Freddie Stevenson

No. 43
- Position: Fullback

Personal information
- Born: April 12, 1995 (age 31) Bartow, Florida
- Listed height: 6 ft 0 in (1.83 m)
- Listed weight: 241 lb (109 kg)

Career information
- High school: Bartow High School
- College: Florida State
- NFL draft: 2017 (undrafted)

Career history
- Chicago Bears (2017)*; Orlando Apollos (2019);
- * Offseason or practice squad member only

Awards and highlights
- BCS national champion (2013);
- Stats at Pro Football Reference

= Freddie Stevenson (American football) =

American football player (born 1995)

Freddie Stevenson (born April 4, 1995) is an American former football fullback. He played college football at Florida State, and signed with the Chicago Bears as an undrafted free agent in 2017, and also played for the Orlando Apollos.

==High school and college career==
Stevenson played high school football at Bartow High School in Bartow, Florida, where he played linebacker.

In 2013, Stevenson appeared in games as a backup fullback.

By 2014, Stevenson would appear in all 14 games as a fullback starting in 7 of those games.

In 2015, Stevenson would start in 10 games and blocked for Dalvin Cook who had a record setting single-season performance for rushing yards (1,691) and all-purpose yards (1,935).
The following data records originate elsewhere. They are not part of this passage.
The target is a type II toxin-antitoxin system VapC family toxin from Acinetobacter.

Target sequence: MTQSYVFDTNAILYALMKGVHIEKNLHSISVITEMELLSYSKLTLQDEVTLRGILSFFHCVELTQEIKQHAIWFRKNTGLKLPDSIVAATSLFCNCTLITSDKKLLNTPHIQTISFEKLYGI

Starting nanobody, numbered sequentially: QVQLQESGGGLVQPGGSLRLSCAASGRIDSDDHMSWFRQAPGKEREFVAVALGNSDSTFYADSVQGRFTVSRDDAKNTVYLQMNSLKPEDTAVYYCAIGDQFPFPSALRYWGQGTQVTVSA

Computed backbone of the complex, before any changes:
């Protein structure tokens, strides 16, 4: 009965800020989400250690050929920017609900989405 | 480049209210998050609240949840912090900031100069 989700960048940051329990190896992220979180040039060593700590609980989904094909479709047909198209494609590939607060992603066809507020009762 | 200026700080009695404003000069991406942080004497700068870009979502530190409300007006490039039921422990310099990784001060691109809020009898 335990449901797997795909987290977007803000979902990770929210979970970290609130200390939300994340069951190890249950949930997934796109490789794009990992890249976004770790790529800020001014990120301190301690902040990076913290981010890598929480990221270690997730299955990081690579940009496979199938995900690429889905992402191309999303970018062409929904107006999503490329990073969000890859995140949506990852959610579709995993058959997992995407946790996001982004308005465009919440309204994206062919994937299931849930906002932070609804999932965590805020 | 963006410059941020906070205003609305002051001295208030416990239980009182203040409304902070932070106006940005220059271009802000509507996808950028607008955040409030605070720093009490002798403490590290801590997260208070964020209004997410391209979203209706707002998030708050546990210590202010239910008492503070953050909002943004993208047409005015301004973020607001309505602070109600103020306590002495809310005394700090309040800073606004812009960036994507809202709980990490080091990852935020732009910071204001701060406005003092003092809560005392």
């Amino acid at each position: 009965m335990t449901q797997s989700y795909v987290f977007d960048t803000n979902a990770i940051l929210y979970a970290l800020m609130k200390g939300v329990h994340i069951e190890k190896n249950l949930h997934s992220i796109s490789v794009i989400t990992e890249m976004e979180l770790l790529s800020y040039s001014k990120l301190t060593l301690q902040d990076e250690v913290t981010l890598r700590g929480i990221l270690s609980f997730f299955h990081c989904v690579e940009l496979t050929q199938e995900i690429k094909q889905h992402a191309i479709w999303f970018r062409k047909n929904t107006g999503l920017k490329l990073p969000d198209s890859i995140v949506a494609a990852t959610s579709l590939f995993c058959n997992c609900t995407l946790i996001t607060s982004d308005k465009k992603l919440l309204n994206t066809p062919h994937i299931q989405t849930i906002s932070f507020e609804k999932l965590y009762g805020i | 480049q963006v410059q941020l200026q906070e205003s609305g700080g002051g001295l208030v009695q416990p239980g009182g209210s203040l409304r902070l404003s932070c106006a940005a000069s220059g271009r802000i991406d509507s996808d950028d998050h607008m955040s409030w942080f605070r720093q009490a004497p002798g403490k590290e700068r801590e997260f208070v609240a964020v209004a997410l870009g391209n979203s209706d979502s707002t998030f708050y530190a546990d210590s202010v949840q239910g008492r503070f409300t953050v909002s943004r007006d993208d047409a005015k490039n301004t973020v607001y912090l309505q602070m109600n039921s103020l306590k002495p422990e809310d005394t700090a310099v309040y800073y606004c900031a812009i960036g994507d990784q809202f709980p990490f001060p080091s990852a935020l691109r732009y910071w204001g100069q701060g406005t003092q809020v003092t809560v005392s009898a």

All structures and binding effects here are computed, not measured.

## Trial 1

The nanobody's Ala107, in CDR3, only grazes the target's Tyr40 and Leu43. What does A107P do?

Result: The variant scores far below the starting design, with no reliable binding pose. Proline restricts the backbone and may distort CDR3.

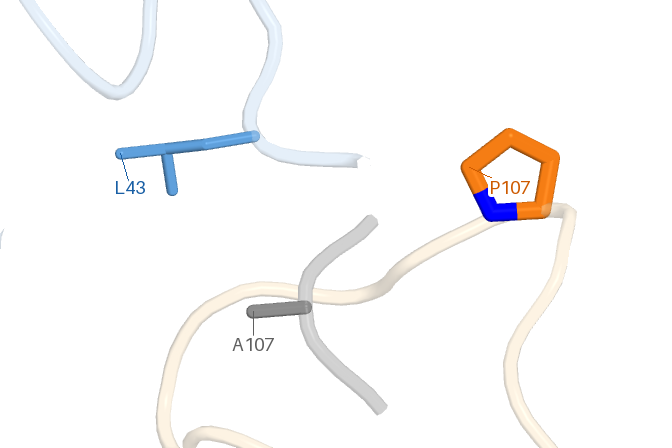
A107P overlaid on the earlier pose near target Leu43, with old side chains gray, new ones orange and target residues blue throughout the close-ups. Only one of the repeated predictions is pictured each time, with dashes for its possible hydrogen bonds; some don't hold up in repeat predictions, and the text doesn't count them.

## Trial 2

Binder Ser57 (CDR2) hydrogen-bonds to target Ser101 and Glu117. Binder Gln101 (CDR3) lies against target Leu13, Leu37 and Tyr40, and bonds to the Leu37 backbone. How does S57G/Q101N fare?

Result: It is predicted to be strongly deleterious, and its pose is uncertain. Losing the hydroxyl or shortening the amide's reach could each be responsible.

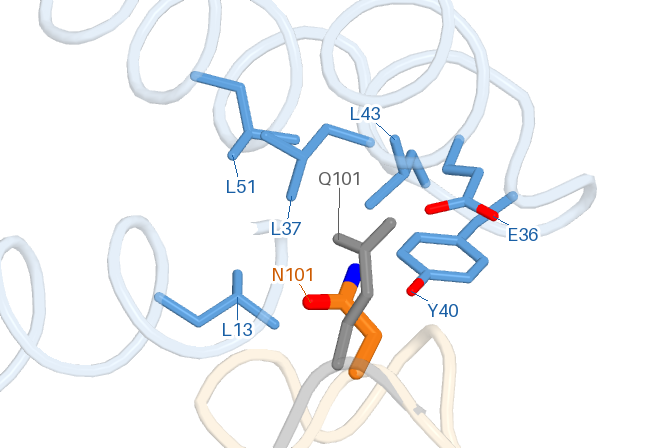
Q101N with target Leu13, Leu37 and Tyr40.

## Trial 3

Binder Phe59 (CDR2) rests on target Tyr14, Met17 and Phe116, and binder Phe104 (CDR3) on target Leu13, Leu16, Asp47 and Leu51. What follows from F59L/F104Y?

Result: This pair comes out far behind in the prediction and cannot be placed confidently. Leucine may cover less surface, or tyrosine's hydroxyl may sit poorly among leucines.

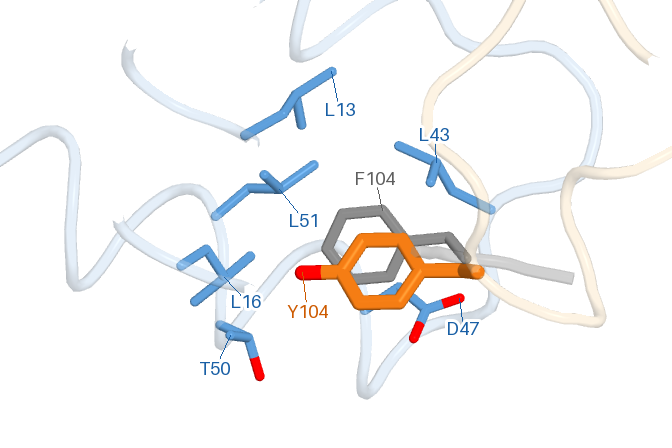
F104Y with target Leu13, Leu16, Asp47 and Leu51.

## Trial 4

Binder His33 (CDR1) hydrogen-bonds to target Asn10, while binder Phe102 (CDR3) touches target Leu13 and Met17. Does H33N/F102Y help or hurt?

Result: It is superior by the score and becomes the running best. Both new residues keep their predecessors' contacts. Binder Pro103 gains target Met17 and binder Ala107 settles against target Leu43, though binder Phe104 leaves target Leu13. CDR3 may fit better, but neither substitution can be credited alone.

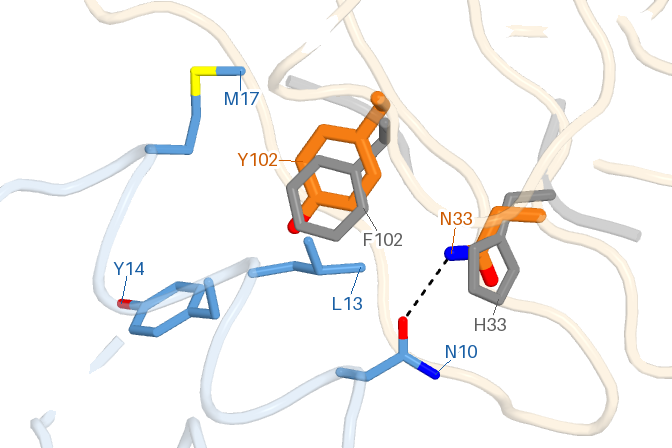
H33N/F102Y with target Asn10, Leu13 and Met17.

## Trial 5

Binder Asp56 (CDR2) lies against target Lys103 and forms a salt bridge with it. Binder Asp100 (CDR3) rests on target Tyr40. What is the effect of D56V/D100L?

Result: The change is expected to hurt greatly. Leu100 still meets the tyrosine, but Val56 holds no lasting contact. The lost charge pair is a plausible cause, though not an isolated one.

In his final season with the Seminoles, Stevenson would rush for 95 yards on 13 carries for 4 touchdowns.

==Professional career==

Pre-draft measurables
| Height | Weight | Arm length | Hand span | 40-yard dash | 10-yard split | 20-yard split | 20-yard shuttle | Three-cone drill | Vertical jump | Broad jump | Bench press |
| 6 ft 0+1⁄2 in (1.84 m) | 234 lb (106 kg) | 32+3⁄4 in (0.83 m) | 9+5⁄8 in (0.24 m) | 4.70 s | 1.68 s | 2.75 s | 4.44 s | 7.10 s | 30.5 in (0.77 m) | 9 ft 4 in (2.84 m) | 24 reps |
All values from NFL Combine/Pro Day

===Chicago Bears===
Stevenson signed with the Chicago Bears as an undrafted free agent, following the 2017 NFL draft. On September 2, 2017, Stevenson was waived by the Bears.

===Orlando Apollos===
Stevenson signed with the Orlando Apollos in 2018 for the 2019 season.

==Post-playing career==
In June 2019, Stevenson announced he had ended his football career, citing the NFL's decrease in using fullbacks, and created the Triumph 105 clothing line.